まったく異なる剣技が、互いの隙を探りながら激しく交錯している。
「これが……柱……」
「俺たちとは次元が違う……」
やがて、獪岳としのぶが同時に後方へ跳んだ。
二人の間に静寂が落ちる。
「……今日はこの辺にしておきましょうか」
「チッ。まだやれるだろ」
「獪岳さん」
しのぶが微笑む。
「隊士たちの稽古を忘れてはいけませんよ?」
「……ああ」
獪岳は木刀を肩に担いだ。
「おい、クソガキども!」
「は、はい!」
「今のを見て分かっただろ」
獪岳は隊士たちを睨みつける。
「俺たち柱だって、相手の力を真正面から受けてるわけじゃねえ。自分にできる戦い方を極限まで磨いてるんだ」
そして、しのぶを見る。
「力がねえなら速さを磨け。速さが足りねえなら知恵を使え。知恵が足りねえなら……」
「全部覚えればいいんですね」
しのぶが横から続ける。
「はい。その通りです」
「……お前、俺の台詞を取るんじゃねえ」
「ふふ、ごめんなさい」
隊士たちから、小さな笑い声が漏れた。
先ほどまでの恐怖に震えていた顔には、いつしか強い決意が浮かんでいる。
「もう一度お願いします!」
「僕も!」
「俺もやります!」
獪岳は一瞬だけ目を細めた。
「……ハッ」
そして背を向ける。
「最初からそう言えってんだ」
その背後で、しのぶも静かに微笑んでいた。
蟲柱・胡蝶しのぶの稽古。
それは単なる剣術の鍛錬ではない。
「弱い者には弱い者の戦い方がある」ということを教え、生き残るための知識と技術を叩き込む、命を繋ぐための稽古だった。
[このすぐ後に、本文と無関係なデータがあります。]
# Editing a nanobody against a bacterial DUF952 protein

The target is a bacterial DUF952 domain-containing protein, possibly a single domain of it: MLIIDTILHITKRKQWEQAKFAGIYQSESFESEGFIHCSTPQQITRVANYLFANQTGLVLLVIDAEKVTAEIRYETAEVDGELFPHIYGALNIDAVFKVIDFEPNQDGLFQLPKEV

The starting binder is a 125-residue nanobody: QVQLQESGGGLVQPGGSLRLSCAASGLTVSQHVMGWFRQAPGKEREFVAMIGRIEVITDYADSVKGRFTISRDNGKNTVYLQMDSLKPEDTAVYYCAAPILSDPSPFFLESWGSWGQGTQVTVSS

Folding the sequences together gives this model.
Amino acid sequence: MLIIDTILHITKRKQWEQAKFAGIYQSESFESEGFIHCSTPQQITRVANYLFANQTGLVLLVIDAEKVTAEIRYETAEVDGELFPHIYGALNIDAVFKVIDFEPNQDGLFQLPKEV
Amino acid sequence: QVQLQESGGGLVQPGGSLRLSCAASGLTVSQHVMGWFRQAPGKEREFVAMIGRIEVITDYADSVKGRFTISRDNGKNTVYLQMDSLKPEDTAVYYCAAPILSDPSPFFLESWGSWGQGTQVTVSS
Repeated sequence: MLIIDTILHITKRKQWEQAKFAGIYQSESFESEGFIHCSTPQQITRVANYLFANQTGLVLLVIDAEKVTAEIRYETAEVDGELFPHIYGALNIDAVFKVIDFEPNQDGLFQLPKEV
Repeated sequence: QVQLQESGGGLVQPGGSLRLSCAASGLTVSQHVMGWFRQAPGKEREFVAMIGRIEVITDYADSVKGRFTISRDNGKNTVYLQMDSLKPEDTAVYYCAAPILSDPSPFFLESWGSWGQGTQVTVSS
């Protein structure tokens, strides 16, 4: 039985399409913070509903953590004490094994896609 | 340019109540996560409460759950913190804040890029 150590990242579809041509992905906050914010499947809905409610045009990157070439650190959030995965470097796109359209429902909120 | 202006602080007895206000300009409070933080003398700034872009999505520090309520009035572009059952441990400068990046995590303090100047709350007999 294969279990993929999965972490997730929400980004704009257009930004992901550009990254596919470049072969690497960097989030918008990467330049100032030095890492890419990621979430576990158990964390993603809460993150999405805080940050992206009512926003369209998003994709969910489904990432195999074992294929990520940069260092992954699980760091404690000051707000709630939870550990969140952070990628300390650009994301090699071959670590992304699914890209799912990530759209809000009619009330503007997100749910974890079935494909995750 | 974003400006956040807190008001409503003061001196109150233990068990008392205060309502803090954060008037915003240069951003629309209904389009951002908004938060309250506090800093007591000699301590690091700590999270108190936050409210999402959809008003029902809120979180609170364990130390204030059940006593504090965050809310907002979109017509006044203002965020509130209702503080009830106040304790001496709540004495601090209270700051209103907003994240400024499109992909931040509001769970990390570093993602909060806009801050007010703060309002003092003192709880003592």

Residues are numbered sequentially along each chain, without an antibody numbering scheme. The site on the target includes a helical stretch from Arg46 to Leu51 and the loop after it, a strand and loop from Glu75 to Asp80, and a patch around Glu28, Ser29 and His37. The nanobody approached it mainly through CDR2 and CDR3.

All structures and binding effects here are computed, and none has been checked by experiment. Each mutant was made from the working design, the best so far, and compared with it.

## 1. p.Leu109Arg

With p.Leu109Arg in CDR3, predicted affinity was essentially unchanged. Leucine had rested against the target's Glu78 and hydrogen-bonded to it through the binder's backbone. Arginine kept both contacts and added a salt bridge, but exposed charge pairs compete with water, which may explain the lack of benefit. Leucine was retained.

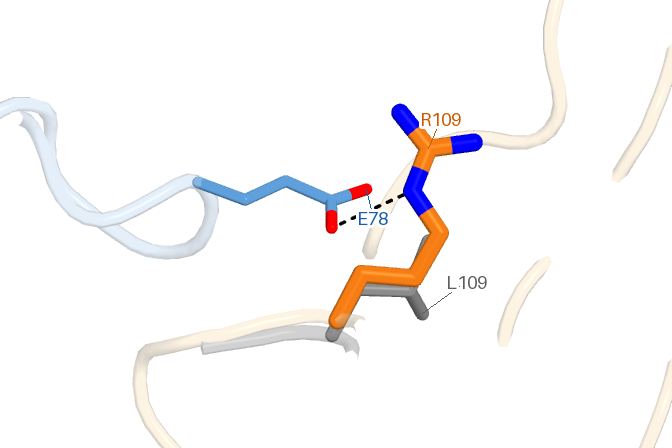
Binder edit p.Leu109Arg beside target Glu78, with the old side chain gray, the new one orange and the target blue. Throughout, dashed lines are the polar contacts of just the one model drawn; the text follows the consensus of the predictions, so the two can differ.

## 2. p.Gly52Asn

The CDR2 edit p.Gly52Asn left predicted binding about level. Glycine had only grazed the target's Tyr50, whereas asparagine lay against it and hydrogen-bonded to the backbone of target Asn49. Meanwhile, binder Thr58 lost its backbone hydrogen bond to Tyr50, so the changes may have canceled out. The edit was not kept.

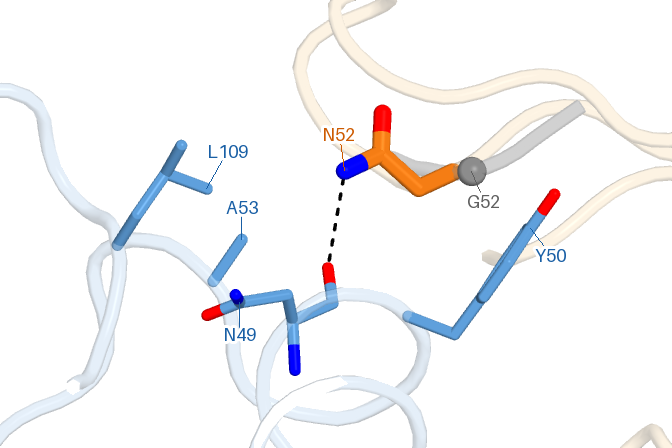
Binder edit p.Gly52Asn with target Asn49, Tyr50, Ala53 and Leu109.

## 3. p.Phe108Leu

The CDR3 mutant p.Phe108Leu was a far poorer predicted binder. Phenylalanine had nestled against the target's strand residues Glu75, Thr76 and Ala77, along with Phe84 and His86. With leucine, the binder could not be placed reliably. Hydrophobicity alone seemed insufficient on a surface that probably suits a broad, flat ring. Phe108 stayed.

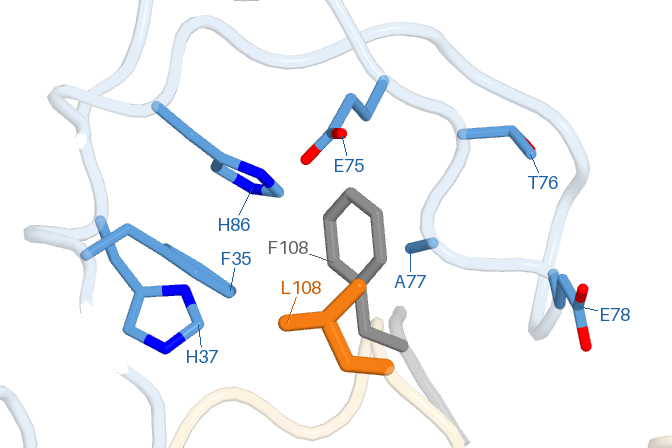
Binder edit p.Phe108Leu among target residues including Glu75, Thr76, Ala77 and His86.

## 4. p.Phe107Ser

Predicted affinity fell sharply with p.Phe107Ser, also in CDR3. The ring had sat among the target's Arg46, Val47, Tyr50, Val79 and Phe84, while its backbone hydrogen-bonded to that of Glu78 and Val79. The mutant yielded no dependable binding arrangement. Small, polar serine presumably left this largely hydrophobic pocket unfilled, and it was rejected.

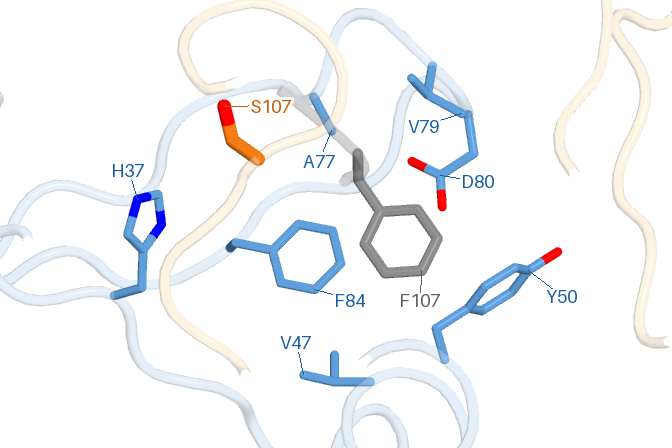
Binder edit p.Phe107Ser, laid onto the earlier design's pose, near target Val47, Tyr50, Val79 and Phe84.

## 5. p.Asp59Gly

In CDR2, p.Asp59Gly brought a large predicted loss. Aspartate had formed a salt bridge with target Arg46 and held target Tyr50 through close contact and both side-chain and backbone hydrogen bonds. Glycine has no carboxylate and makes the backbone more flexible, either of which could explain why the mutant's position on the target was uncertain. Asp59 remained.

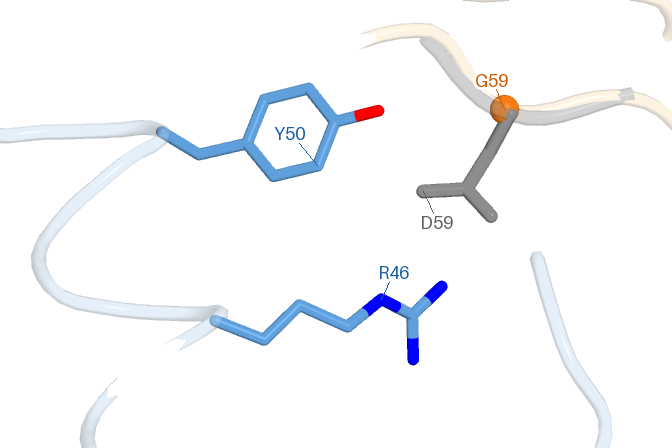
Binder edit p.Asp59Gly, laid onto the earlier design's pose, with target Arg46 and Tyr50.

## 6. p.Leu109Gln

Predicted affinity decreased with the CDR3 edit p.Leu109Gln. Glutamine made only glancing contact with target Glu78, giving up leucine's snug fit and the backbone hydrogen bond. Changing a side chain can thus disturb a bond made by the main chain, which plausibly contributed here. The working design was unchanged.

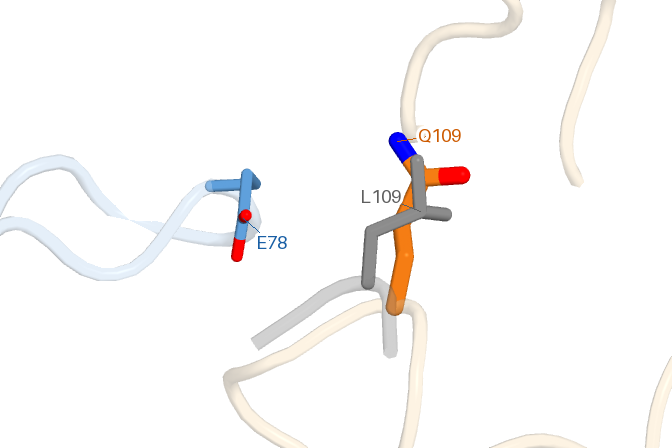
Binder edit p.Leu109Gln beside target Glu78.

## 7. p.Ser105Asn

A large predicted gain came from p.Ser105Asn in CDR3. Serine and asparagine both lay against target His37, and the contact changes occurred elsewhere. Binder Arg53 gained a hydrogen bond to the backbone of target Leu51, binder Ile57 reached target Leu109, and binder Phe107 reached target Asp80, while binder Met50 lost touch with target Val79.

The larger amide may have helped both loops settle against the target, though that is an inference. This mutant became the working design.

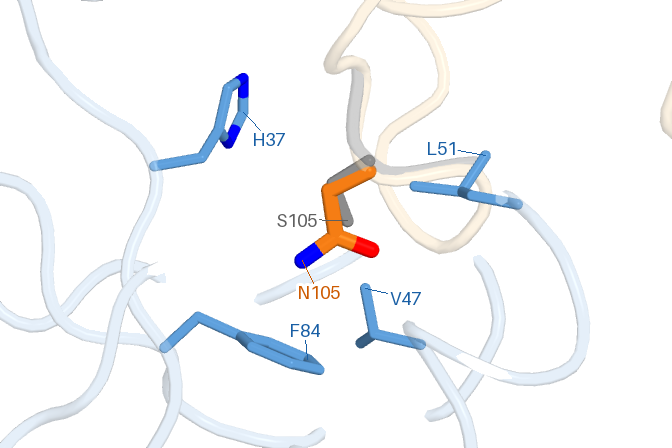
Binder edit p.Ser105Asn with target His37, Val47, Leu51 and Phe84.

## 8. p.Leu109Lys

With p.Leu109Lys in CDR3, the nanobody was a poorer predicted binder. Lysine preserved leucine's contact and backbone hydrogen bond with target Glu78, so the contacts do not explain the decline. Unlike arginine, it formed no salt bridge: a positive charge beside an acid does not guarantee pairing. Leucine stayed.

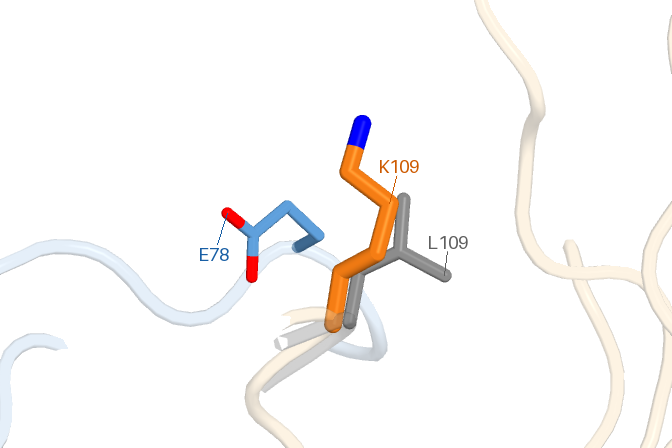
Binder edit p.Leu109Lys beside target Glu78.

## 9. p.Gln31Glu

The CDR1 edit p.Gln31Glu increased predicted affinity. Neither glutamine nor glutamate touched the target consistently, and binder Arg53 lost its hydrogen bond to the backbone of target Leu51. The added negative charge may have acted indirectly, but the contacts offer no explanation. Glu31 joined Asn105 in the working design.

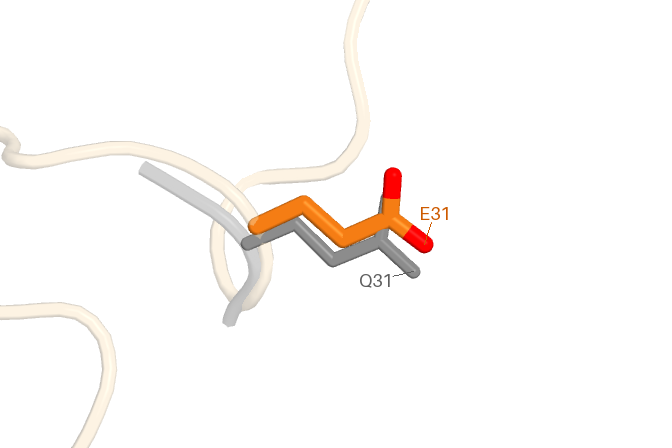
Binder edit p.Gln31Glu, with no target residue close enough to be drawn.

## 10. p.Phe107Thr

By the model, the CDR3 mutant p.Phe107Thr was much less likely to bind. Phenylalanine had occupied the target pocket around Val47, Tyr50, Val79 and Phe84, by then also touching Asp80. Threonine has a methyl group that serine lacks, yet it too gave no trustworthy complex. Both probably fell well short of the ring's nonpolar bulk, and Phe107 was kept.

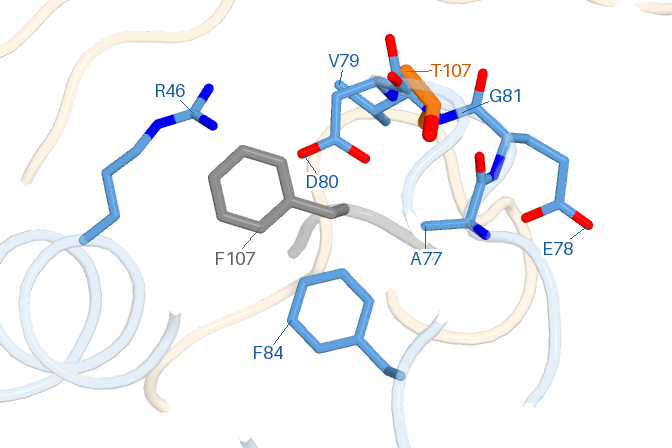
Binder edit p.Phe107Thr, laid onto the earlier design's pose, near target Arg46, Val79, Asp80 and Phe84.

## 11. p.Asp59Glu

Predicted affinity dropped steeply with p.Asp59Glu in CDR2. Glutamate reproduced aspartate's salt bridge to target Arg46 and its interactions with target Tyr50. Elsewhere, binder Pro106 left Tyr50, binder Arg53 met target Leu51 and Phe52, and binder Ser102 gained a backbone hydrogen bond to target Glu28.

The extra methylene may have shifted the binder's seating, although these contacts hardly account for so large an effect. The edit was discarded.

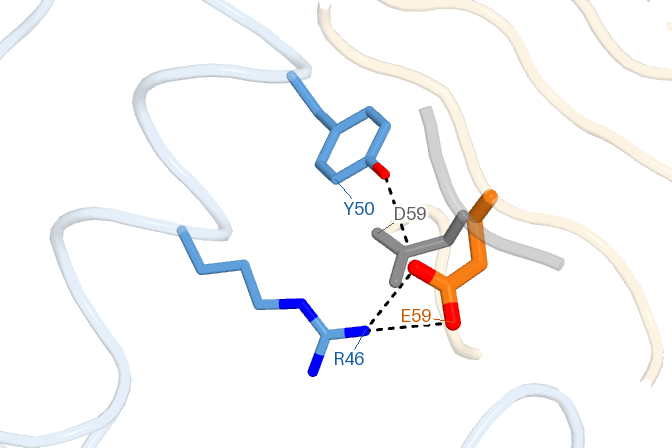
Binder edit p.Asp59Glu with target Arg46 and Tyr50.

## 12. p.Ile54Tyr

そしてその日、蝶屋敷には再び隊士たちの掛け声が響き始める。
「壱、弐、参、四——!」
「もっと速く!」
「はいッ!!」
その声を聞きながら、獪岳は小さく呟いた。
「……無惨の野郎に、誰一人殺させるんじゃねえぞ」
隣に立つしのぶは、その言葉を聞き逃さなかった。
「はい。私たちも、最後まで戦い抜きましょう」
二人の柱は並んで稽古場を見つめていた。
最終決戦の時は、確実に近づいていた。